WHAT THIS TASK INVOLVES. Look through the material below. Copy every line with the string "from" in it.

SOURCE MATERIAL.
------------------------
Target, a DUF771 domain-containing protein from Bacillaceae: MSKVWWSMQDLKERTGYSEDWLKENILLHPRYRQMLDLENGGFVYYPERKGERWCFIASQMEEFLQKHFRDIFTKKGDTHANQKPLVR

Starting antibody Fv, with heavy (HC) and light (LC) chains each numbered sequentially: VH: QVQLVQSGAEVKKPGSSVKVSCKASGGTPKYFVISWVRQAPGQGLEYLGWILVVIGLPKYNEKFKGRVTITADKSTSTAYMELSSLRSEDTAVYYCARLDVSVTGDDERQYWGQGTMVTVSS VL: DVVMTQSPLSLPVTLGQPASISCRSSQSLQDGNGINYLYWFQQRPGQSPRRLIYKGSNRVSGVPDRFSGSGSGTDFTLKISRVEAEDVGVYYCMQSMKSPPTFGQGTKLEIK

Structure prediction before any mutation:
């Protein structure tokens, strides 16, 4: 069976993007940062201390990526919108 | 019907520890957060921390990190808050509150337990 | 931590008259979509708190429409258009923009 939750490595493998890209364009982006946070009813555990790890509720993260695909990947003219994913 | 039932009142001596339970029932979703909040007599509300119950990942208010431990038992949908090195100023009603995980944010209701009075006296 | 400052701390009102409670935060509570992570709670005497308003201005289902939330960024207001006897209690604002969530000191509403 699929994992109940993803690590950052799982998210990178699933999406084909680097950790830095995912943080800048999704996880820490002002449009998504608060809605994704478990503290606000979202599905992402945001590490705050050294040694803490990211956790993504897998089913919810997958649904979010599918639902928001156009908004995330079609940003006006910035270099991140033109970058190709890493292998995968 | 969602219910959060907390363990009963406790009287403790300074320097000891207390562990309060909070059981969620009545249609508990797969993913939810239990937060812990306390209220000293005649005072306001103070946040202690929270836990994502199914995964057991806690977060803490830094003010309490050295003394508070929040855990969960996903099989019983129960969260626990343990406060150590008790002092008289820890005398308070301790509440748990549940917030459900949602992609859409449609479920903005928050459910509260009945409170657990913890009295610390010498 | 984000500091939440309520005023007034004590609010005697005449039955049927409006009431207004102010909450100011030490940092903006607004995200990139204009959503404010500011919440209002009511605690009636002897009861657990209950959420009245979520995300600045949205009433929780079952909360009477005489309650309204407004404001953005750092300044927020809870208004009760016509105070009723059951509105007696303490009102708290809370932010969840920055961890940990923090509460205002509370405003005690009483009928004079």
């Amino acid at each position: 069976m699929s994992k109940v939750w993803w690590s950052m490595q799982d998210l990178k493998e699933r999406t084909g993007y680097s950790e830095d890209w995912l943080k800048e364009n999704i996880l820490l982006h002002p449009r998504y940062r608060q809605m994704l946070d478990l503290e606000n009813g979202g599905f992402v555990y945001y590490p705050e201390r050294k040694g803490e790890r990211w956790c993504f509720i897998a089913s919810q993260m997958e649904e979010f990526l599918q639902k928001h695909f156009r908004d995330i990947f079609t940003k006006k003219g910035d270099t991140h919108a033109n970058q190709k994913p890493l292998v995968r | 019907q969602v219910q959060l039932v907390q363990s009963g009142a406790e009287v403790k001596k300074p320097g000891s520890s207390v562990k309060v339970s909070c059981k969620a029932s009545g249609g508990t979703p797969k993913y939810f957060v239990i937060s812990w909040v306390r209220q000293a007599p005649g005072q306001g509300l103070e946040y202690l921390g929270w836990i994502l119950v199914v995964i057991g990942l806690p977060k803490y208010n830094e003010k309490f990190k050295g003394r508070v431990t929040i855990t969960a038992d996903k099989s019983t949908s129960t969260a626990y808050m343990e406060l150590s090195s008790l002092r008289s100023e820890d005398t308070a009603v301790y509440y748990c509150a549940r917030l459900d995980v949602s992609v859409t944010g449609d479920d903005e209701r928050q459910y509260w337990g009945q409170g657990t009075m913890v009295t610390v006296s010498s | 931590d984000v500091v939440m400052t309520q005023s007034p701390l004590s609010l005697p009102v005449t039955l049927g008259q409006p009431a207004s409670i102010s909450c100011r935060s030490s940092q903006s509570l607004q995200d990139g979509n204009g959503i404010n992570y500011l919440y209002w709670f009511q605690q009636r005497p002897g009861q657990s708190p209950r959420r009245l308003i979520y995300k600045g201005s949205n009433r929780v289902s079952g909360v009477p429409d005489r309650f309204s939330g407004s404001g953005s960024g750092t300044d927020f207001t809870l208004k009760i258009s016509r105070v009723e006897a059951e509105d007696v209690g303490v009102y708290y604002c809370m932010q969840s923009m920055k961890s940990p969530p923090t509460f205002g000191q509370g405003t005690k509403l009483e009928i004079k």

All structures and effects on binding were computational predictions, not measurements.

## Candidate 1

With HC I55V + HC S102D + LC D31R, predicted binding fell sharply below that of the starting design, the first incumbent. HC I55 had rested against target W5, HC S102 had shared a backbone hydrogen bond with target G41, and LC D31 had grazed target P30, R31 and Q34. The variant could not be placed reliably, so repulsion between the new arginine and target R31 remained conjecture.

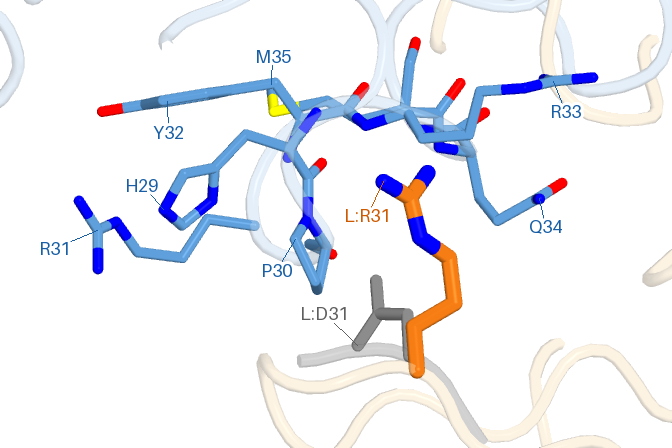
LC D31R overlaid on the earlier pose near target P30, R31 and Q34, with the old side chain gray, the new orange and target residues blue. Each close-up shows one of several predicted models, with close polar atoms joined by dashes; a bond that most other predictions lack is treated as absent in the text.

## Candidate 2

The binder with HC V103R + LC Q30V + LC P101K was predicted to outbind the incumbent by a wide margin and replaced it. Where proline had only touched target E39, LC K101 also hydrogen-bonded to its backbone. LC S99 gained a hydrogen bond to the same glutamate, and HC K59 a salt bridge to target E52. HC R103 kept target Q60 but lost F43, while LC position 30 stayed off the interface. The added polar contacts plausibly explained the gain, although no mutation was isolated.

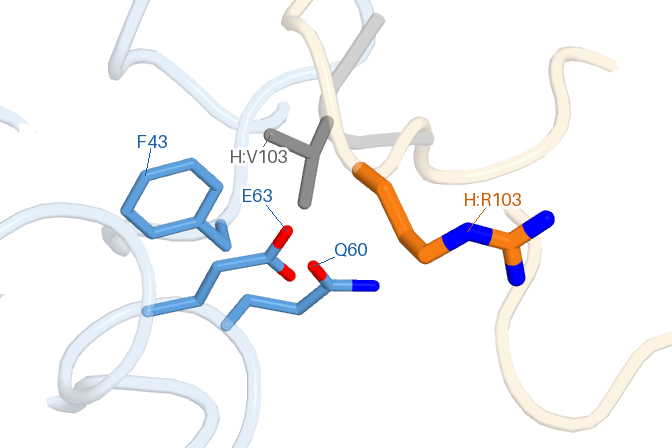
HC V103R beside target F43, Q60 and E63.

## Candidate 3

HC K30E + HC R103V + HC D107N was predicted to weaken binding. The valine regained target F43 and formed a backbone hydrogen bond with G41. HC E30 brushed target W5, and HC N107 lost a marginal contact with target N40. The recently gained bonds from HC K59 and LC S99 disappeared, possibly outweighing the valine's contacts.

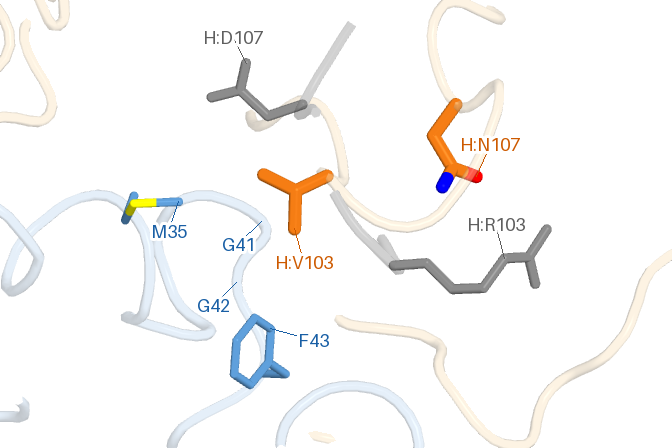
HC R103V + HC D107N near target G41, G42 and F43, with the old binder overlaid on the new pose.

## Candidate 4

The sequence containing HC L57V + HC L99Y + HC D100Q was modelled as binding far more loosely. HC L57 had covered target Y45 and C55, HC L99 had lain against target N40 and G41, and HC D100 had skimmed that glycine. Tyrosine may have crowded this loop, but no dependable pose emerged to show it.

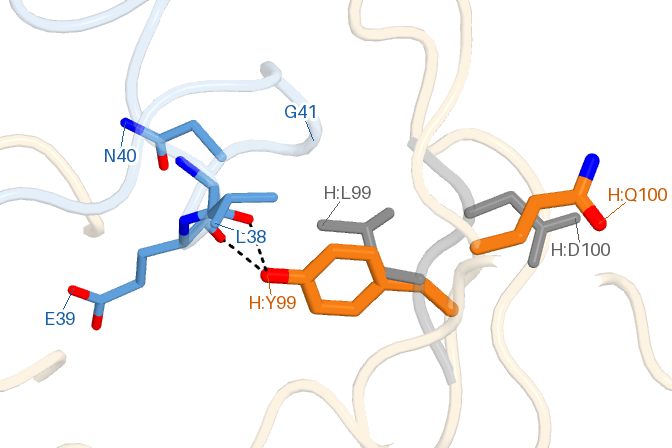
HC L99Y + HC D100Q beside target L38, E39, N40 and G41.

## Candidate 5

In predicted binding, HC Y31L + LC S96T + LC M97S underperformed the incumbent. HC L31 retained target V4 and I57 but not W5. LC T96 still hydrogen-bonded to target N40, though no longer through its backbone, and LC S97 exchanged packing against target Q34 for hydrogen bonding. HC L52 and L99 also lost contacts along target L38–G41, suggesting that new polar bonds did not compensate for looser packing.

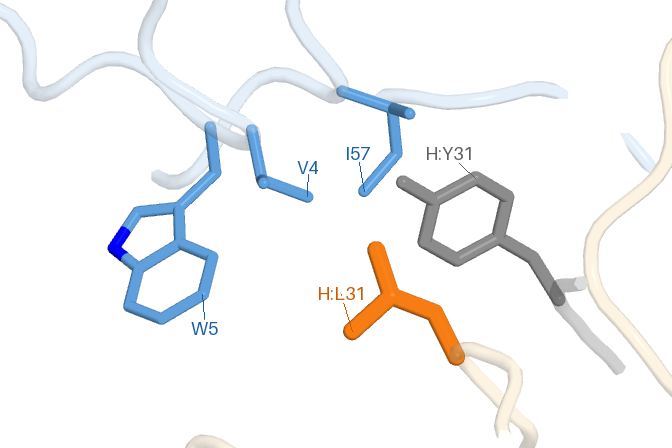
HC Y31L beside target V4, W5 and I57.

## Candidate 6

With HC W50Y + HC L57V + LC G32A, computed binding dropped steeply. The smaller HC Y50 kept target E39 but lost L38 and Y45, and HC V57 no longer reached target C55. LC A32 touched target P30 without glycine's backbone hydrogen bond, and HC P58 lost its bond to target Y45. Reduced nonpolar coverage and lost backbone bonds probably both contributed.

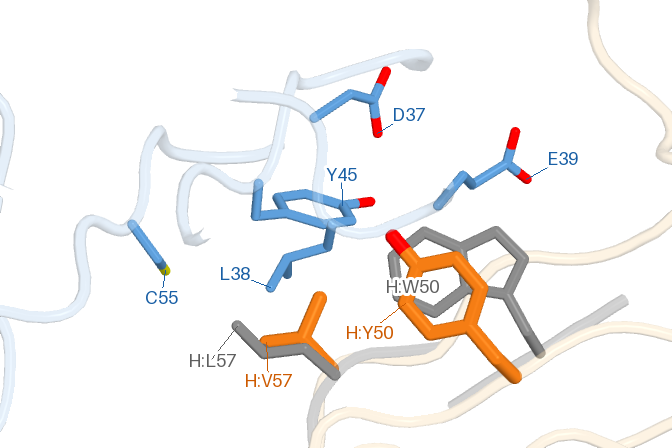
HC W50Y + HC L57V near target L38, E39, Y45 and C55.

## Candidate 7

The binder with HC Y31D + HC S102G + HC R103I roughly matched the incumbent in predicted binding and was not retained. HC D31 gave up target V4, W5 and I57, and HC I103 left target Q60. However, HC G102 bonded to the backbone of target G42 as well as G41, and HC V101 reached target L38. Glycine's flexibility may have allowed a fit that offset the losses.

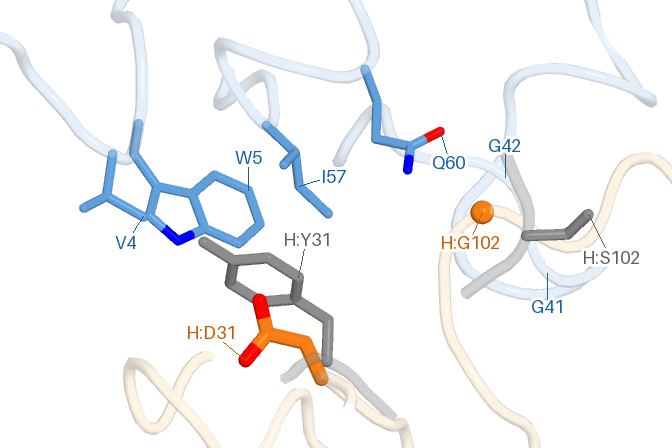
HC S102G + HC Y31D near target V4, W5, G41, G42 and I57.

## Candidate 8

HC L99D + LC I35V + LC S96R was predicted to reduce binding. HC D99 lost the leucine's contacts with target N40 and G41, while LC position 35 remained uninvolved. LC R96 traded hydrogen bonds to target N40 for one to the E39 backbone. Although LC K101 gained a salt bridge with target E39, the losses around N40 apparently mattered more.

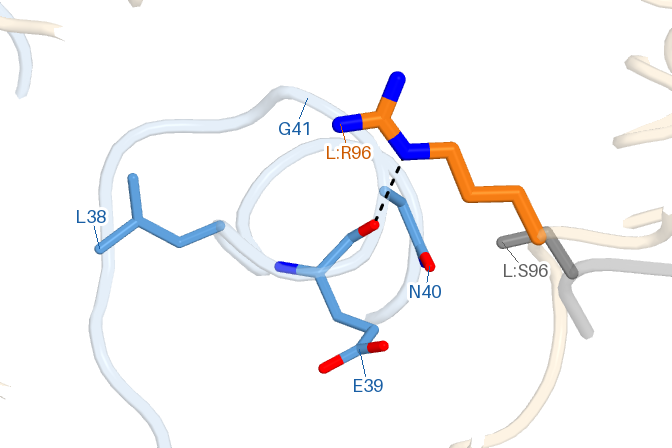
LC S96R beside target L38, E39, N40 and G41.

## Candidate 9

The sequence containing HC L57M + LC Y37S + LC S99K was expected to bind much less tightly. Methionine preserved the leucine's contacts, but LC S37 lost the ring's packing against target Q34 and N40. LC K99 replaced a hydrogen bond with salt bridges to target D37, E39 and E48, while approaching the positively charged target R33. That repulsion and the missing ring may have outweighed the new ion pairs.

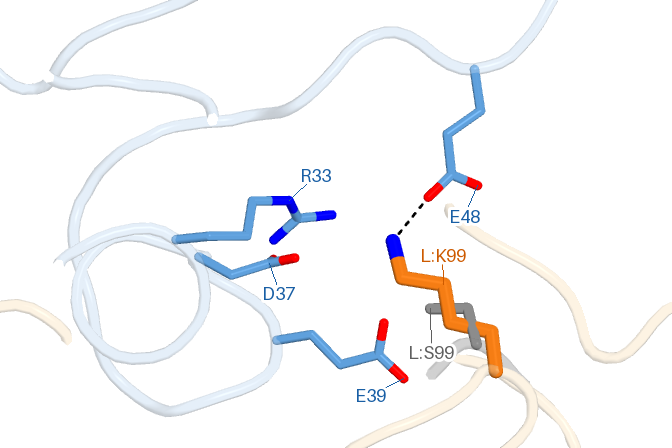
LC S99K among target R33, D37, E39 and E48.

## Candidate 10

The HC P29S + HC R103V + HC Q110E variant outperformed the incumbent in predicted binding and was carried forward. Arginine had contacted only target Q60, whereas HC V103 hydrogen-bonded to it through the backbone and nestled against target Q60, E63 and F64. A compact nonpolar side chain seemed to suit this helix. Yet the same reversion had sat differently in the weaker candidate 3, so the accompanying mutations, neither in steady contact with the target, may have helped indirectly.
------------------------
TASK RESULT.
Target, a DUF771 domain-containing protein from Bacillaceae: MSKVWWSMQDLKERTGYSEDWLKENILLHPRYRQMLDLENGGFVYYPERKGERWCFIASQMEEFLQKHFRDIFTKKGDTHANQKPLVR
HC K30E + HC R103V + HC D107N was predicted to weaken binding. The valine regained target F43 and formed a backbone hydrogen bond with G41. HC E30 brushed target W5, and HC N107 lost a marginal contact with target N40. The recently gained bonds from HC K59 and LC S99 disappeared, possibly outweighing the valine's contacts.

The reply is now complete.